**WORK INSTRUCTIONS:**
Using the listing below, copy exactly each line from the one that has "The Y32→P +" through the one that has "Y32→P beside target I77 and D80."; omit the pictures.

********************

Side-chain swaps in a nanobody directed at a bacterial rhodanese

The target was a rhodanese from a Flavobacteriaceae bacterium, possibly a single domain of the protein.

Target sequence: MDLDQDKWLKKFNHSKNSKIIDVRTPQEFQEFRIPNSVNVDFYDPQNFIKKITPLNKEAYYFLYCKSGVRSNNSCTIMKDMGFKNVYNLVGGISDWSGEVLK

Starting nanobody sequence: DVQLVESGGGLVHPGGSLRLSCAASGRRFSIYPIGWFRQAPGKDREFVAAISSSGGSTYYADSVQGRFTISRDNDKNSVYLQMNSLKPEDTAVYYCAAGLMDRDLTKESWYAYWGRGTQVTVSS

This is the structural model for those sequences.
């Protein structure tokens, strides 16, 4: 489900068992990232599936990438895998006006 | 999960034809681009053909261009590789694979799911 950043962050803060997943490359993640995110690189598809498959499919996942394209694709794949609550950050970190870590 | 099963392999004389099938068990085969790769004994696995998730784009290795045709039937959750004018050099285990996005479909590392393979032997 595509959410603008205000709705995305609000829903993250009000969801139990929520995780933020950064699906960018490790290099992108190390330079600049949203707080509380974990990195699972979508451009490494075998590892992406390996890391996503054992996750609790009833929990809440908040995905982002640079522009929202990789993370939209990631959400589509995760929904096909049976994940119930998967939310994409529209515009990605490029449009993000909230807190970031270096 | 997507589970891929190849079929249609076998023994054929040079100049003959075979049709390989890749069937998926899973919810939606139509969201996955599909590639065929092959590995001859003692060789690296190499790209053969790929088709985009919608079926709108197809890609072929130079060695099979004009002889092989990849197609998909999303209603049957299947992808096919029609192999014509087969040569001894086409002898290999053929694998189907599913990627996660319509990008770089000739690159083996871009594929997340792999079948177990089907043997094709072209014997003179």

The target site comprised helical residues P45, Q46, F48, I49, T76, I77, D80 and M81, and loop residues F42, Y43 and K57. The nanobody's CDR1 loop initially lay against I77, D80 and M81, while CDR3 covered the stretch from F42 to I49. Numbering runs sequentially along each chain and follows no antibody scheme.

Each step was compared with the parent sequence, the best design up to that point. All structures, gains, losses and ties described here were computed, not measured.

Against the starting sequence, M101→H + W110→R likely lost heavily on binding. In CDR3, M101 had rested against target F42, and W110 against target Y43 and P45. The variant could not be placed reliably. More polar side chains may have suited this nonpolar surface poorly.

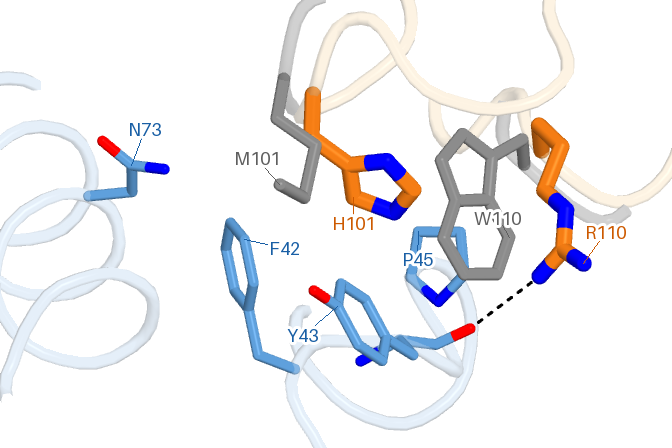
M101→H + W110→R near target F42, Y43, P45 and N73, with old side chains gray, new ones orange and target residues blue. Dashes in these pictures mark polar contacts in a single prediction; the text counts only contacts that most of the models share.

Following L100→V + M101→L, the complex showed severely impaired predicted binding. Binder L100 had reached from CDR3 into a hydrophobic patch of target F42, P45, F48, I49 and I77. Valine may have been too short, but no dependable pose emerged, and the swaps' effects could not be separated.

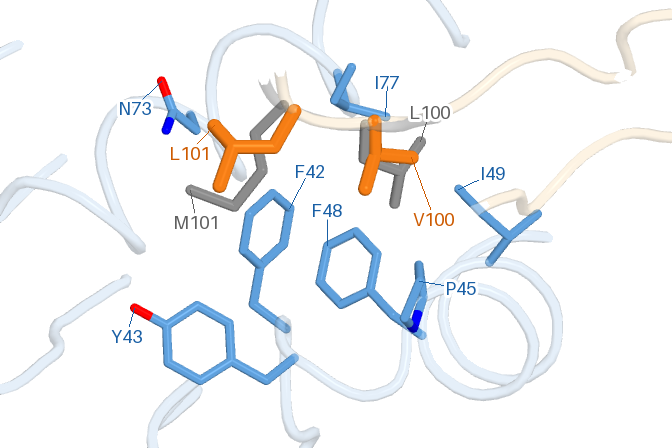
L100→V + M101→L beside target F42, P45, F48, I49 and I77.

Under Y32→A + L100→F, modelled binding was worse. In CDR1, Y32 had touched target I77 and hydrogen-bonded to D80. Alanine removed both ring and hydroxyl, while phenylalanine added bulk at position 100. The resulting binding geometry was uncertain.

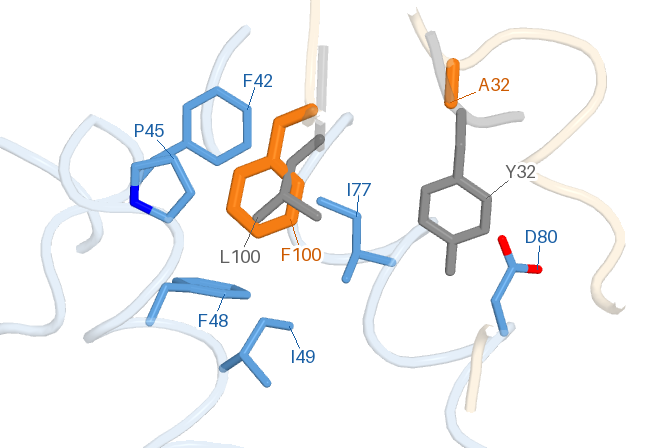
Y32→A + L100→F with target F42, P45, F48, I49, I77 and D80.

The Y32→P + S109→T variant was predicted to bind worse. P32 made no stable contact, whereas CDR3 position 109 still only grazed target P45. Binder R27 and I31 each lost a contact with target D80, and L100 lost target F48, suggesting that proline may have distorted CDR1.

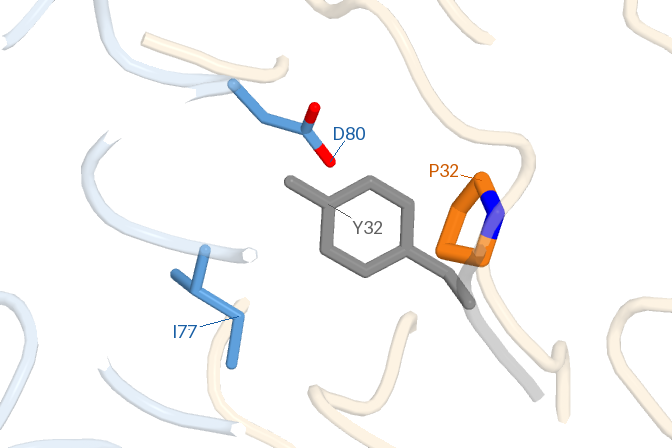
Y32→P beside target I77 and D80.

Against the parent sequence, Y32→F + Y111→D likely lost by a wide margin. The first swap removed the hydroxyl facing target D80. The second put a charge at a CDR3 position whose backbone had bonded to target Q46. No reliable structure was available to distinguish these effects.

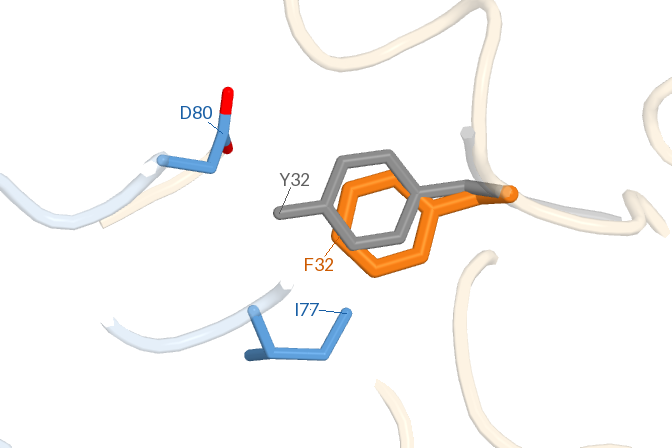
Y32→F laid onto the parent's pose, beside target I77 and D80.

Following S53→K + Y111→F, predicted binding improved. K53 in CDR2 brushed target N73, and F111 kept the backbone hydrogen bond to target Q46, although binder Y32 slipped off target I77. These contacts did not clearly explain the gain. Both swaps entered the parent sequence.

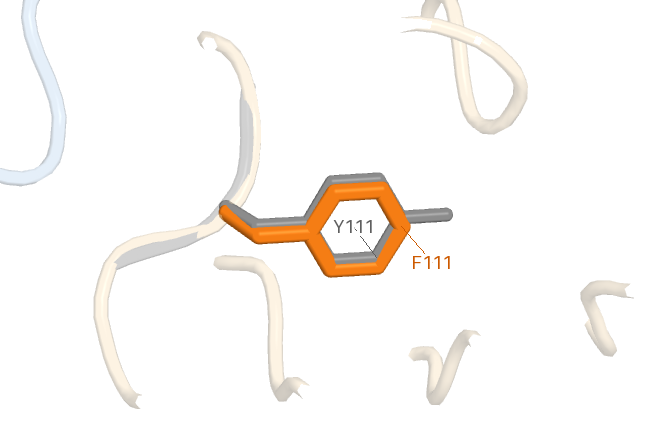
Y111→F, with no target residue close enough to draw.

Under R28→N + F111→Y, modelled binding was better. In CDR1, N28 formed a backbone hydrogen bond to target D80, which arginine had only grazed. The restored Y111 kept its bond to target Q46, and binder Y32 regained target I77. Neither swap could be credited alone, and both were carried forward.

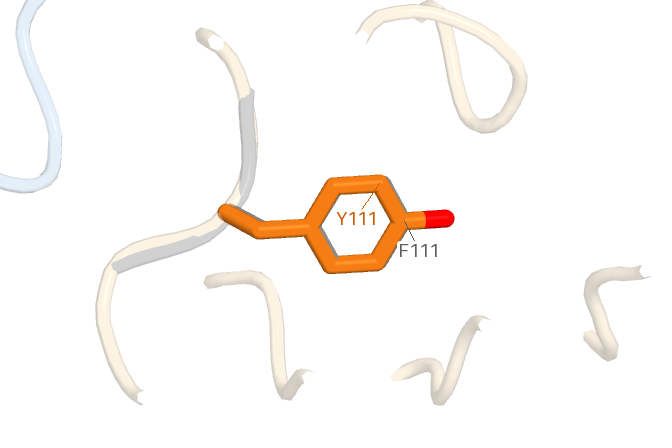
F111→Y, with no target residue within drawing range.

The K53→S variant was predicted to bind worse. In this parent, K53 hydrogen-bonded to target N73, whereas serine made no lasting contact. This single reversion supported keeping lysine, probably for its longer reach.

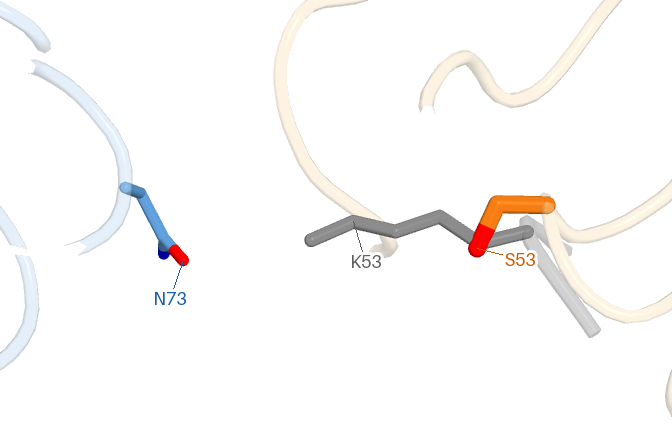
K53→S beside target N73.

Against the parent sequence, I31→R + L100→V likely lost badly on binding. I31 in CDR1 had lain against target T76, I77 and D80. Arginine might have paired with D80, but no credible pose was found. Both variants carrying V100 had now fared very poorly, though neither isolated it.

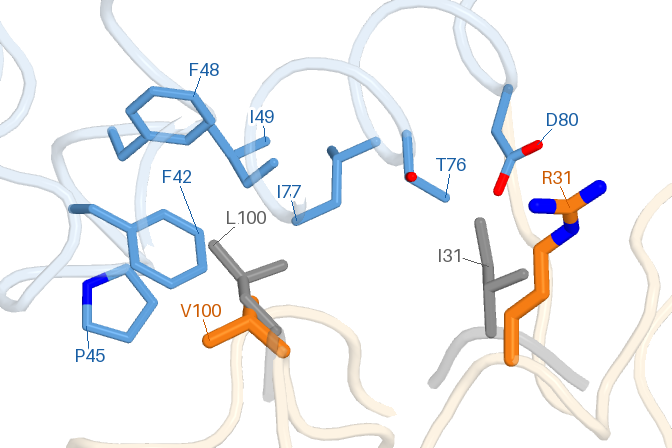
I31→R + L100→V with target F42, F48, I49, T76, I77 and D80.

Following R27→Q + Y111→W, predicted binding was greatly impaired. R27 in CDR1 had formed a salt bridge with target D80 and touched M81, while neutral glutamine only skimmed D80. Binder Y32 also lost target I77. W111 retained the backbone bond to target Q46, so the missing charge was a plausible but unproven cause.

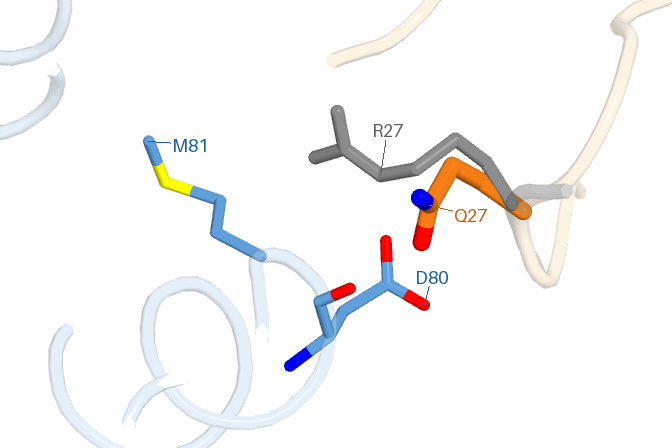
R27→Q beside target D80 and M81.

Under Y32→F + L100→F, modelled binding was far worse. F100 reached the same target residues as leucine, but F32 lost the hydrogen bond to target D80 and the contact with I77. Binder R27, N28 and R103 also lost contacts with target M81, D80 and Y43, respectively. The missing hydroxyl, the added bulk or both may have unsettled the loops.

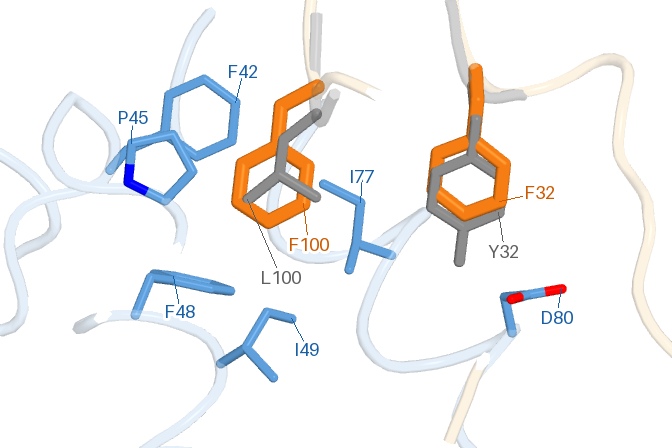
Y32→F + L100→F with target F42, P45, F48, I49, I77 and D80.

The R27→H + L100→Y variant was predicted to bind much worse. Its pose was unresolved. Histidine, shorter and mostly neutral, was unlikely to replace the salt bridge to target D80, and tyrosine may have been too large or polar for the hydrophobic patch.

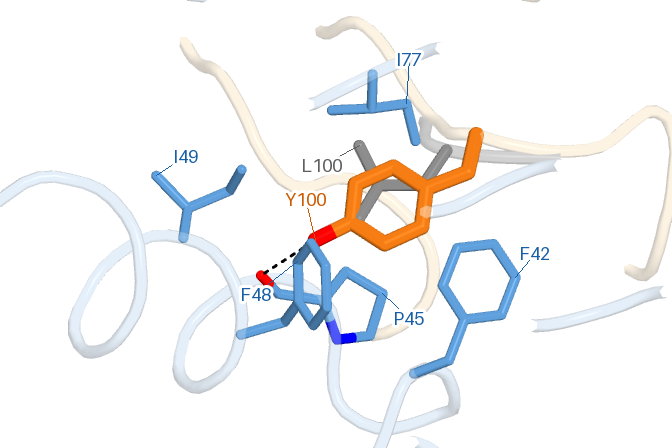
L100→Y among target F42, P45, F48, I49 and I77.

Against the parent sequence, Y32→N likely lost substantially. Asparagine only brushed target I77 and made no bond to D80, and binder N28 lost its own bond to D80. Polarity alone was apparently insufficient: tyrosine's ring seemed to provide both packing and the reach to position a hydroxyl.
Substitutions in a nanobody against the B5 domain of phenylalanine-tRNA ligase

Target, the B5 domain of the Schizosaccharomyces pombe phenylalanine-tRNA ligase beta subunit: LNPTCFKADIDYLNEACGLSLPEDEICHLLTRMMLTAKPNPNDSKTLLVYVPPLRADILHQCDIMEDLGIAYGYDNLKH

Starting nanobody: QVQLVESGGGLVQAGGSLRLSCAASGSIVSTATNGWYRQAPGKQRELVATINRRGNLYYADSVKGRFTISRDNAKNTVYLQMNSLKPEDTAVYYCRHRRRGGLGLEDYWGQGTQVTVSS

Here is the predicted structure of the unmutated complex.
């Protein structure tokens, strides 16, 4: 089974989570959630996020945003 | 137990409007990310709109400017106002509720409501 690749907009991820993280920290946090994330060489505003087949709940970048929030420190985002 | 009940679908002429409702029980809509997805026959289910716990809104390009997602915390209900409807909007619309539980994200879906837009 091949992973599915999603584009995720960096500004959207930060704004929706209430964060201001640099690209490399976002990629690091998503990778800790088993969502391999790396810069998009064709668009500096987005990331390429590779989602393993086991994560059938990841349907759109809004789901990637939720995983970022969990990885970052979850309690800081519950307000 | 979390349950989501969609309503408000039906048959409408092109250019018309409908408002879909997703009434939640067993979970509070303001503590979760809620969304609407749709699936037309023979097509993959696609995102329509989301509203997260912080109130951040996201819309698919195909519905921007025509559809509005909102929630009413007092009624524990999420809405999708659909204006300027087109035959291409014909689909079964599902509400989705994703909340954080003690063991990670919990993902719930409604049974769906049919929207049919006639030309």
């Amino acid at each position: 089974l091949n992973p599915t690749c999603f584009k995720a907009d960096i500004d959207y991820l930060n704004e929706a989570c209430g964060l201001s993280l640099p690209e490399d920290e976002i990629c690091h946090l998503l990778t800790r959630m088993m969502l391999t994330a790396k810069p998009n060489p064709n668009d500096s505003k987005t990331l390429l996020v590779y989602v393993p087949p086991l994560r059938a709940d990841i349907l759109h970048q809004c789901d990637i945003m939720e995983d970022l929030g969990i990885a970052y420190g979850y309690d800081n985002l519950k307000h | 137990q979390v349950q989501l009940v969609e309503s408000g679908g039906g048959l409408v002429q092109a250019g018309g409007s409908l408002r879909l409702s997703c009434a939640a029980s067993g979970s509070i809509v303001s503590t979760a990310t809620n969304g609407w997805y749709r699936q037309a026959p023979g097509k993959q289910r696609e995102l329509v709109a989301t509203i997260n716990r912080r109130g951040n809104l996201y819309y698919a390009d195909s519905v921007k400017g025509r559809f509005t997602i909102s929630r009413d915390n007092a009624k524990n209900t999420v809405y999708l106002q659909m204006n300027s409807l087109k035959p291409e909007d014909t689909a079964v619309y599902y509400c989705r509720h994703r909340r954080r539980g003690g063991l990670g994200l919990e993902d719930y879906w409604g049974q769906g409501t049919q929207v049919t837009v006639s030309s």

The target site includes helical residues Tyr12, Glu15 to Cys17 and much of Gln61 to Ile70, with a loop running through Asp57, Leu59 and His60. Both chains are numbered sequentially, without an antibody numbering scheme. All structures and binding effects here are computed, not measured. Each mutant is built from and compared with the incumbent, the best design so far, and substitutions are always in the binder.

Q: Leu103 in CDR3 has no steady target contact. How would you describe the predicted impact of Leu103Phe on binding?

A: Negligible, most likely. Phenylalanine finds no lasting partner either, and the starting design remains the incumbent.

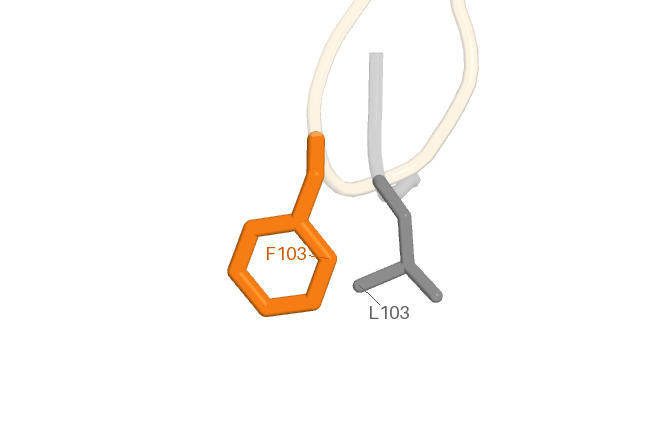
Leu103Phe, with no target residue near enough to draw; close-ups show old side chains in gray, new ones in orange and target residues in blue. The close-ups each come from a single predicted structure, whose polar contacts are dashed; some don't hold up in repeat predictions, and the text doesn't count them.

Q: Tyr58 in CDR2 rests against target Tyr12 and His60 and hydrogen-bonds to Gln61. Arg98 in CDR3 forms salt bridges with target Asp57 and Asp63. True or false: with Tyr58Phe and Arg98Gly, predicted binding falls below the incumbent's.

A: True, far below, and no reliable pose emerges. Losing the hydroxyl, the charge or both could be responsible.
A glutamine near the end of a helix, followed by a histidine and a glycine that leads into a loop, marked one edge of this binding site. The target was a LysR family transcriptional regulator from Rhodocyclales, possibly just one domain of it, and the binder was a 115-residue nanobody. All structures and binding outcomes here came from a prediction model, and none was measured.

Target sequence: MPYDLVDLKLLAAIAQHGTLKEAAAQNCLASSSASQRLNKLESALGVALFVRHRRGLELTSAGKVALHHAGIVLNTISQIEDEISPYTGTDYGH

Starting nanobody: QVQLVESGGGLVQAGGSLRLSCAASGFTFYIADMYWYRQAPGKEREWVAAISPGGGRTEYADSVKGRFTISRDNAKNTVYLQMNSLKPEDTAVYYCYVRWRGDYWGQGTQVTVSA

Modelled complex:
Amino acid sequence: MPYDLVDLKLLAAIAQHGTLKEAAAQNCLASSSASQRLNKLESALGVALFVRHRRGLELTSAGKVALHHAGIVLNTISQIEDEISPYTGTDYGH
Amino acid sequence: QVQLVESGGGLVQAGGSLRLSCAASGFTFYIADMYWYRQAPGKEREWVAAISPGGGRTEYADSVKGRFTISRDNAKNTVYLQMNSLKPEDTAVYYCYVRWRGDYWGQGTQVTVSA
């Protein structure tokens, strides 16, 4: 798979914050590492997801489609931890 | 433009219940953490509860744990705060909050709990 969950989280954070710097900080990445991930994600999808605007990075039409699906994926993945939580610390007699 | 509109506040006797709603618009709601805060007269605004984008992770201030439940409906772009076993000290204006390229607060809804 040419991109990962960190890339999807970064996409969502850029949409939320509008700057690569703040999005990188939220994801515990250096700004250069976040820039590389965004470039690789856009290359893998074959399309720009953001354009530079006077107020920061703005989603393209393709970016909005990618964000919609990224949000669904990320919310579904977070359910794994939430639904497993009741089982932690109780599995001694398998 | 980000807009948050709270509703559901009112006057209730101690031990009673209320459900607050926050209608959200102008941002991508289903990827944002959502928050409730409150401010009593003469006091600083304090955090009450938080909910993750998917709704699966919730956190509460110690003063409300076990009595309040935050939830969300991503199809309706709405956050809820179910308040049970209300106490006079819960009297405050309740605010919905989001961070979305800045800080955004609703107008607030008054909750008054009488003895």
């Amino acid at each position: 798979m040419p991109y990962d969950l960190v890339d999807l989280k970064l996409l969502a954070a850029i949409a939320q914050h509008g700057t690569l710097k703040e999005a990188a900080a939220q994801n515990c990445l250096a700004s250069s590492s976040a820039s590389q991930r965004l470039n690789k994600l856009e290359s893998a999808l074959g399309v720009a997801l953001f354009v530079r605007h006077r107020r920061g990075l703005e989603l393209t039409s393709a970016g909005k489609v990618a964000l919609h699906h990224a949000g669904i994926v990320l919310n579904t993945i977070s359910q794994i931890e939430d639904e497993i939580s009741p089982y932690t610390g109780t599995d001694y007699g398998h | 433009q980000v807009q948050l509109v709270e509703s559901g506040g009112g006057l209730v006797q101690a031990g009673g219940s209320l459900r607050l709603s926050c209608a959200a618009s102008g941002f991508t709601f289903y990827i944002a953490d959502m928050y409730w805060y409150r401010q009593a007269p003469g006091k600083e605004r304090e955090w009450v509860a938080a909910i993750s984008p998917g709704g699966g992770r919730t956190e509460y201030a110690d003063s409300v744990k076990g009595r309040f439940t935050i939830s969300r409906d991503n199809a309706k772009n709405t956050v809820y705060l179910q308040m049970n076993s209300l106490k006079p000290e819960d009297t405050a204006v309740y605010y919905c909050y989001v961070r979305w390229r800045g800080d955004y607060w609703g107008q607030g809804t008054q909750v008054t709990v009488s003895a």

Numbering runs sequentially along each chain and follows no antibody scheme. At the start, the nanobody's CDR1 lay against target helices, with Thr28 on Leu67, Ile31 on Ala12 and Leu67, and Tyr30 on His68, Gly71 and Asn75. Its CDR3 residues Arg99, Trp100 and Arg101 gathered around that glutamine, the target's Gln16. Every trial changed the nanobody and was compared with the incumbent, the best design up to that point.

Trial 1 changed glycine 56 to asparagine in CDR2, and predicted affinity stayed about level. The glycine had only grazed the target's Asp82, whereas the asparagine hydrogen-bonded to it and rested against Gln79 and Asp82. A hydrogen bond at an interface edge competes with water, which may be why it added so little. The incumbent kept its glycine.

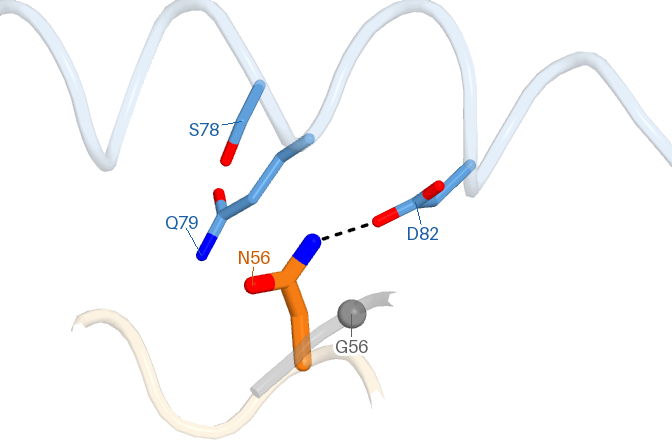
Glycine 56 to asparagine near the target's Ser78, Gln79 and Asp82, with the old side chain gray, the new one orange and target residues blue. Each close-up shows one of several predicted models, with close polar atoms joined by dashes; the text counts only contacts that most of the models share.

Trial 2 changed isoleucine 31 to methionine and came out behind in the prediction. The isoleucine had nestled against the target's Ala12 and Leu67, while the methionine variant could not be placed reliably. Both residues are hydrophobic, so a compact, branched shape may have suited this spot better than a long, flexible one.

********************

**EXERCISE RESPONSE:**
The Y32→P + S109→T variant was predicted to bind worse. P32 made no stable contact, whereas CDR3 position 109 still only grazed target P45. Binder R27 and I31 each lost a contact with target D80, and L100 lost target F48, suggesting that proline may have distorted CDR1.

Y32→P beside target I77 and D80.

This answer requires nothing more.